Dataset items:
-*-*-
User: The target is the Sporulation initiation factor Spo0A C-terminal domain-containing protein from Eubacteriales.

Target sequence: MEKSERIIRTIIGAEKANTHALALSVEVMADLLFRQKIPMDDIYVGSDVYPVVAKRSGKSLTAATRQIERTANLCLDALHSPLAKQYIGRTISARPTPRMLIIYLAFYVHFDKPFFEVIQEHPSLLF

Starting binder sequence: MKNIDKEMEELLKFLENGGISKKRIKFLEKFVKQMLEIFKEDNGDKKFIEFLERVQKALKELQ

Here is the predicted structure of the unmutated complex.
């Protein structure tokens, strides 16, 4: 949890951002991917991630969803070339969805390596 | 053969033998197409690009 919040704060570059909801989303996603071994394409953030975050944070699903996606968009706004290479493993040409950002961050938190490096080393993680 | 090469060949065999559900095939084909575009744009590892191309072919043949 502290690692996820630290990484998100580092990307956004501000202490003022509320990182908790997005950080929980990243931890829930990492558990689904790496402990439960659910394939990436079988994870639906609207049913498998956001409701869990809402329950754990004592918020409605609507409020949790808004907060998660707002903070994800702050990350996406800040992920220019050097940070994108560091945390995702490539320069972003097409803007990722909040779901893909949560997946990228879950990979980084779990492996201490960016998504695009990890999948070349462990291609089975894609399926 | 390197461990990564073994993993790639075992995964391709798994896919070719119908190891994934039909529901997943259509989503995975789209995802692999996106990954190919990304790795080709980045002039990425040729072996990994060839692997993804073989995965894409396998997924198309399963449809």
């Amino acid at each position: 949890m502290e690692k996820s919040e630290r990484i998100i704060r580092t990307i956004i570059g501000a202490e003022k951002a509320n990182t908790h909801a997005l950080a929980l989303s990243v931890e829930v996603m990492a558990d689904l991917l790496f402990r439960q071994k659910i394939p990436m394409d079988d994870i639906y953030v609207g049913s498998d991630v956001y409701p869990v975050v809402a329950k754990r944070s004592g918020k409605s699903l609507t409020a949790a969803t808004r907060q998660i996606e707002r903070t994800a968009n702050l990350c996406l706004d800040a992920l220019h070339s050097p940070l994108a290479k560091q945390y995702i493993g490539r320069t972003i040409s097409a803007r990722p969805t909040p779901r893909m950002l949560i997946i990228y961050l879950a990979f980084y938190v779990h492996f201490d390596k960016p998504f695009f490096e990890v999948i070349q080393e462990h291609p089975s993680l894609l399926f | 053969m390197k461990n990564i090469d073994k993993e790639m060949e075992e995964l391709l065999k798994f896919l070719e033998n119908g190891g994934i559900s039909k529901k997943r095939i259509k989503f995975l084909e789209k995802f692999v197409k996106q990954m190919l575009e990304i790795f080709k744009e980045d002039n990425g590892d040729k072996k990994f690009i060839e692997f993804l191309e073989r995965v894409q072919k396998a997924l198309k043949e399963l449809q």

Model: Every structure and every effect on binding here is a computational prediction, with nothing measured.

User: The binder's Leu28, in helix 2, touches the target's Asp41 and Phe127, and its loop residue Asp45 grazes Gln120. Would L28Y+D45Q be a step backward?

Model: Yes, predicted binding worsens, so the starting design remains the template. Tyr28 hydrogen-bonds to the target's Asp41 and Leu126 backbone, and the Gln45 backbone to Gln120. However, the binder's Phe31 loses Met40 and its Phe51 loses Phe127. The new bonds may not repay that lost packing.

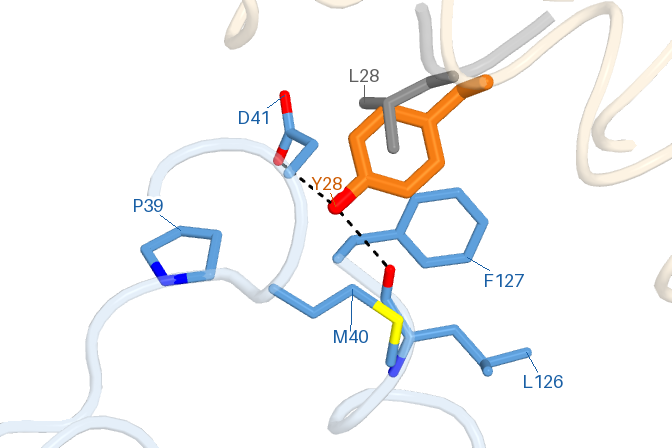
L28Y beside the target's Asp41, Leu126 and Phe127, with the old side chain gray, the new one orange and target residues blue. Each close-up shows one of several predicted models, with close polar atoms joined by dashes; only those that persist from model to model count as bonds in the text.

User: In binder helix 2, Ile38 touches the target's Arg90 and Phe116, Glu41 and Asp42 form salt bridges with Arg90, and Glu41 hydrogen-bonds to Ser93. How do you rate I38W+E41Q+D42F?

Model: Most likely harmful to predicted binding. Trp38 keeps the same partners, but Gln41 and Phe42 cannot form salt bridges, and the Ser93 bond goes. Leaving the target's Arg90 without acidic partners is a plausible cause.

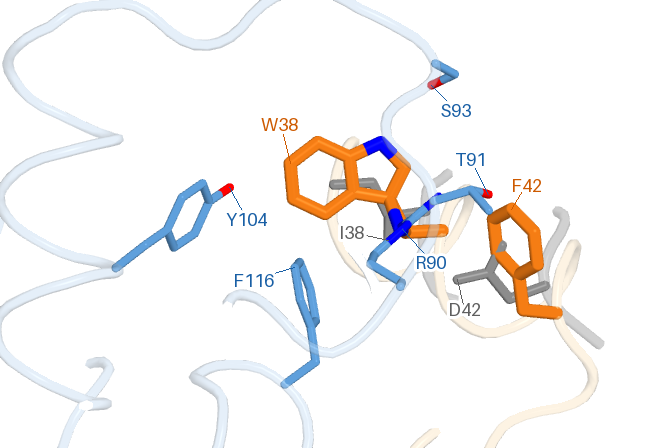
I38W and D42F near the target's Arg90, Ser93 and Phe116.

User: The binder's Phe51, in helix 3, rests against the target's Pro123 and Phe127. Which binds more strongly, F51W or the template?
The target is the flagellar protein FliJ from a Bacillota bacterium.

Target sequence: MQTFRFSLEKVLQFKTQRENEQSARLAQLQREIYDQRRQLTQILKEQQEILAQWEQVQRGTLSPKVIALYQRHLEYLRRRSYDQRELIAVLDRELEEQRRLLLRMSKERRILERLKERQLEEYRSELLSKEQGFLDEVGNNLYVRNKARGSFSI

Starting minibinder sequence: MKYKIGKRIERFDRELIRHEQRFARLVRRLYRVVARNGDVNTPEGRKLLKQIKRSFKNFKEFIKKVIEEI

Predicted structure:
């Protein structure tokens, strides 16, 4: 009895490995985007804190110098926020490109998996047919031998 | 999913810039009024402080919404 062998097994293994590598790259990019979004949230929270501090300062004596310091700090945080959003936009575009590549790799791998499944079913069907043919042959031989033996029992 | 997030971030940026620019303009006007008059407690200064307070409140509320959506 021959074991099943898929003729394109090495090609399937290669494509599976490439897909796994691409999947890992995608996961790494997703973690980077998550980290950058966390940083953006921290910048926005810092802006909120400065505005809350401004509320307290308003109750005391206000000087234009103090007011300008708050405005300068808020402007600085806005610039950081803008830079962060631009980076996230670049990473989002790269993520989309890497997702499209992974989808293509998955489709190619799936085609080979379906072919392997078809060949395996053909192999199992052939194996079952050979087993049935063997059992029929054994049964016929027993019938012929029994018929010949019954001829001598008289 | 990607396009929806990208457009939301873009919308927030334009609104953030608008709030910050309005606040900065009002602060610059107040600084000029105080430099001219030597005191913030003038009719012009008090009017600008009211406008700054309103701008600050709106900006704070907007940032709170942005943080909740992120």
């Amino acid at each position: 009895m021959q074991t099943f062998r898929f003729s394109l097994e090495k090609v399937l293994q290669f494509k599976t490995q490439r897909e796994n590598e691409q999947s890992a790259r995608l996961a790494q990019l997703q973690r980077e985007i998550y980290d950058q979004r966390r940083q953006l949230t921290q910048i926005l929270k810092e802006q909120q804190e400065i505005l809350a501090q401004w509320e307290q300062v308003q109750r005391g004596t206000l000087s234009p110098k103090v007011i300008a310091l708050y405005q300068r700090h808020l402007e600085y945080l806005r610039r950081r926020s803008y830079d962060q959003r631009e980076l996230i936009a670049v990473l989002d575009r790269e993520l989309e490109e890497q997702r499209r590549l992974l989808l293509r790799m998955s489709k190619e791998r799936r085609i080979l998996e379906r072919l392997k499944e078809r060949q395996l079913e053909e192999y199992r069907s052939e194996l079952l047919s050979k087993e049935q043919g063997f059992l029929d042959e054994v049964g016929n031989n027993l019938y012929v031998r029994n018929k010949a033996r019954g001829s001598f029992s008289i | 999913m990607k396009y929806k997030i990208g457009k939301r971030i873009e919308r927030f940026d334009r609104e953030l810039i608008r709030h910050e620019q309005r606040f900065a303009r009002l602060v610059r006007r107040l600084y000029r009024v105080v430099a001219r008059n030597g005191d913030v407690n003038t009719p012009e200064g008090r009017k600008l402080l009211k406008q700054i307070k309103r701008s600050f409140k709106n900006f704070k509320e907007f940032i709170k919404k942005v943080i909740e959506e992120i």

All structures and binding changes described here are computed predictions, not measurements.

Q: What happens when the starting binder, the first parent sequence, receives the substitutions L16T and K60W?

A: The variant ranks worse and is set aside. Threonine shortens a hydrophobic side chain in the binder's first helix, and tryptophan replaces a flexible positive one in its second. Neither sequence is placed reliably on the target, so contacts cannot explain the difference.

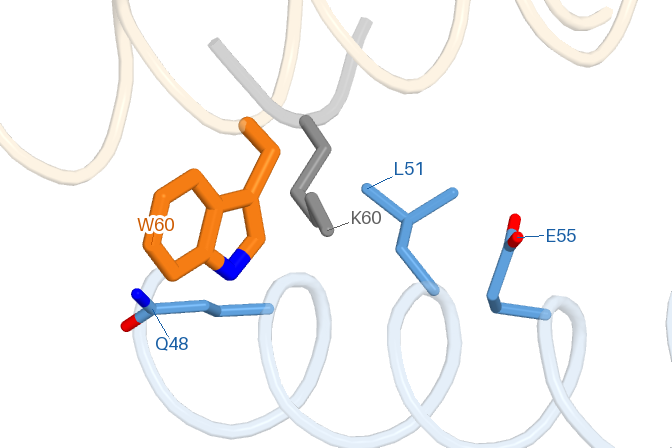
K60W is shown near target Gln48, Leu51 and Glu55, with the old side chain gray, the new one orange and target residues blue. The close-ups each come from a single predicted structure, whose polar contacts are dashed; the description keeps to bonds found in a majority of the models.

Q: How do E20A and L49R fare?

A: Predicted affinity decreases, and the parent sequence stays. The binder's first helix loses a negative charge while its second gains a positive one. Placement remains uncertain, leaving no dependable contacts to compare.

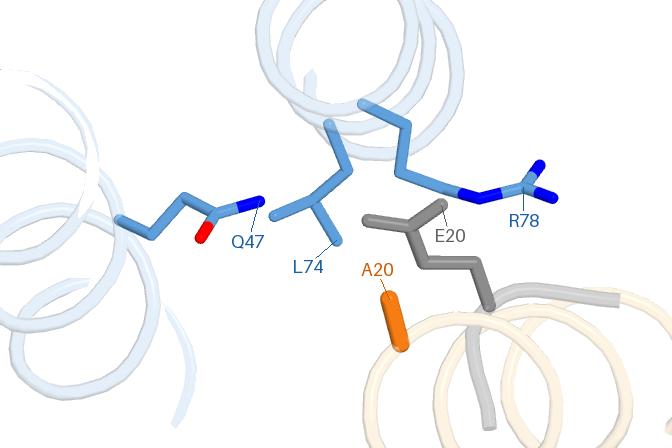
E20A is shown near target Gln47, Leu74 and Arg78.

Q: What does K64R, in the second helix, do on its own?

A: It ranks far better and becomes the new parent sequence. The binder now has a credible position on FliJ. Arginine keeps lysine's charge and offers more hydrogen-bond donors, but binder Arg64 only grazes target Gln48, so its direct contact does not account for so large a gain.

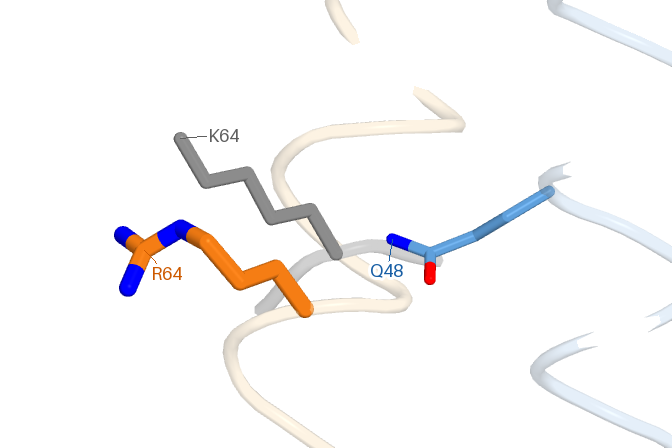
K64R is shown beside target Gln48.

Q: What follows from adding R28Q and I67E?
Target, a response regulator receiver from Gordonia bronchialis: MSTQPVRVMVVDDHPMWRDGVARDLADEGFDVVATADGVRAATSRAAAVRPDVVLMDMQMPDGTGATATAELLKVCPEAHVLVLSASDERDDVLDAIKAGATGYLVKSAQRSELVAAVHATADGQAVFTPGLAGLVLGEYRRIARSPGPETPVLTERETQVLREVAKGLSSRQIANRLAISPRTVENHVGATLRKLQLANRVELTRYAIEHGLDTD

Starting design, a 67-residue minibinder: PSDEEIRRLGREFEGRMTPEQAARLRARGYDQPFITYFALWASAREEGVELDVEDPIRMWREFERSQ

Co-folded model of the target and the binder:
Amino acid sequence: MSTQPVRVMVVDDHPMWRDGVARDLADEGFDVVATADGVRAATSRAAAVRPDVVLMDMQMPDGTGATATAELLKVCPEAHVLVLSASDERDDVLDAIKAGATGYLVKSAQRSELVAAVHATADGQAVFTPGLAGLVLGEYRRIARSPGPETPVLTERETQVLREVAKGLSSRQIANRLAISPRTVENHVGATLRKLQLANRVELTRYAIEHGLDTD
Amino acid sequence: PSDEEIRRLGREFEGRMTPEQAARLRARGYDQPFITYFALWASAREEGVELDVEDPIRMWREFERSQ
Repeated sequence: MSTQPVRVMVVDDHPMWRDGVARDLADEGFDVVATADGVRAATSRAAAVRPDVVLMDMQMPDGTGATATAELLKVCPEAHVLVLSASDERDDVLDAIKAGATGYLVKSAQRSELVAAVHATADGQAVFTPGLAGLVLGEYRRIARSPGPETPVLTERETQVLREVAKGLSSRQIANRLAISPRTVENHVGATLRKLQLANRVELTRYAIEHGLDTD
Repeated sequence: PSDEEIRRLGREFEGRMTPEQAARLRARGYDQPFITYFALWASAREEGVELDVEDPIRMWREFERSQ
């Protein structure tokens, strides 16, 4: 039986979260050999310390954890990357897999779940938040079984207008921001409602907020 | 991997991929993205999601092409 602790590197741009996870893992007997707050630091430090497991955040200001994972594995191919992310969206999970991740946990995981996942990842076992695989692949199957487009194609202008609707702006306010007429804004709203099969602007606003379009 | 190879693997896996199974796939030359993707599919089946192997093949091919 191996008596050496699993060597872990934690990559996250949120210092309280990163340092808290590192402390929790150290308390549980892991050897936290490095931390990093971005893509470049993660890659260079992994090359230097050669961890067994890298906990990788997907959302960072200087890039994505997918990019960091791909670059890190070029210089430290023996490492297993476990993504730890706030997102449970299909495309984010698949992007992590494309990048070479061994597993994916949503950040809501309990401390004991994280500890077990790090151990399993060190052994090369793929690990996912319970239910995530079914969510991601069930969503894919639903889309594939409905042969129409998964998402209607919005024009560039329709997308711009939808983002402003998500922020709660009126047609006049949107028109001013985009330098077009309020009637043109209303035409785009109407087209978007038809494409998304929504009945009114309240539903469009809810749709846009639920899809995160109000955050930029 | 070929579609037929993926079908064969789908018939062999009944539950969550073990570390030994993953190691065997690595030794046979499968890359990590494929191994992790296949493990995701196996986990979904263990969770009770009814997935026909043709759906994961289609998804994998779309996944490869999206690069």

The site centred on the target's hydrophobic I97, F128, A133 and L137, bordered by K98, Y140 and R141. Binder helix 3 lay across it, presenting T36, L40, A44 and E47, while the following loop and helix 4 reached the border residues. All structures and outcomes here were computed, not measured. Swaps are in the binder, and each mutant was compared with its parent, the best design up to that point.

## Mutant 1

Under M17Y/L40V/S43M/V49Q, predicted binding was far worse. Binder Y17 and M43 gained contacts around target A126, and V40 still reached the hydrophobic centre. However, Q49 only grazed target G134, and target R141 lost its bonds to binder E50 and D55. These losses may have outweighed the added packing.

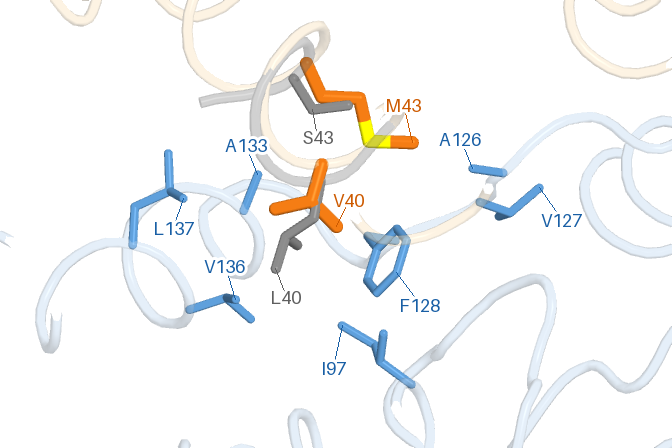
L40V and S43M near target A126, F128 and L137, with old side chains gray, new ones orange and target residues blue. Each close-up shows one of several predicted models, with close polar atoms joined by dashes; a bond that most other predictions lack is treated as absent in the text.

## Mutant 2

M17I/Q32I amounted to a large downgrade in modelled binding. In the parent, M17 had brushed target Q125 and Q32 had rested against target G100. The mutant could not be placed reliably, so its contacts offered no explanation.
-*-*-
# Work instructions
Lines with the word "remains" in them are the answer; report each one from the data.

# The answer
Model: Yes, predicted binding worsens, so the starting design remains the template. Tyr28 hydrogen-bonds to the target's Asp41 and Leu126 backbone, and the Gln45 backbone to Gln120. However, the binder's Phe31 loses Met40 and its Phe51 loses Phe127. The new bonds may not repay that lost packing.
A: Predicted affinity decreases, and the parent sequence stays. The binder's first helix loses a negative charge while its second gains a positive one. Placement remains uncertain, leaving no dependable contacts to compare.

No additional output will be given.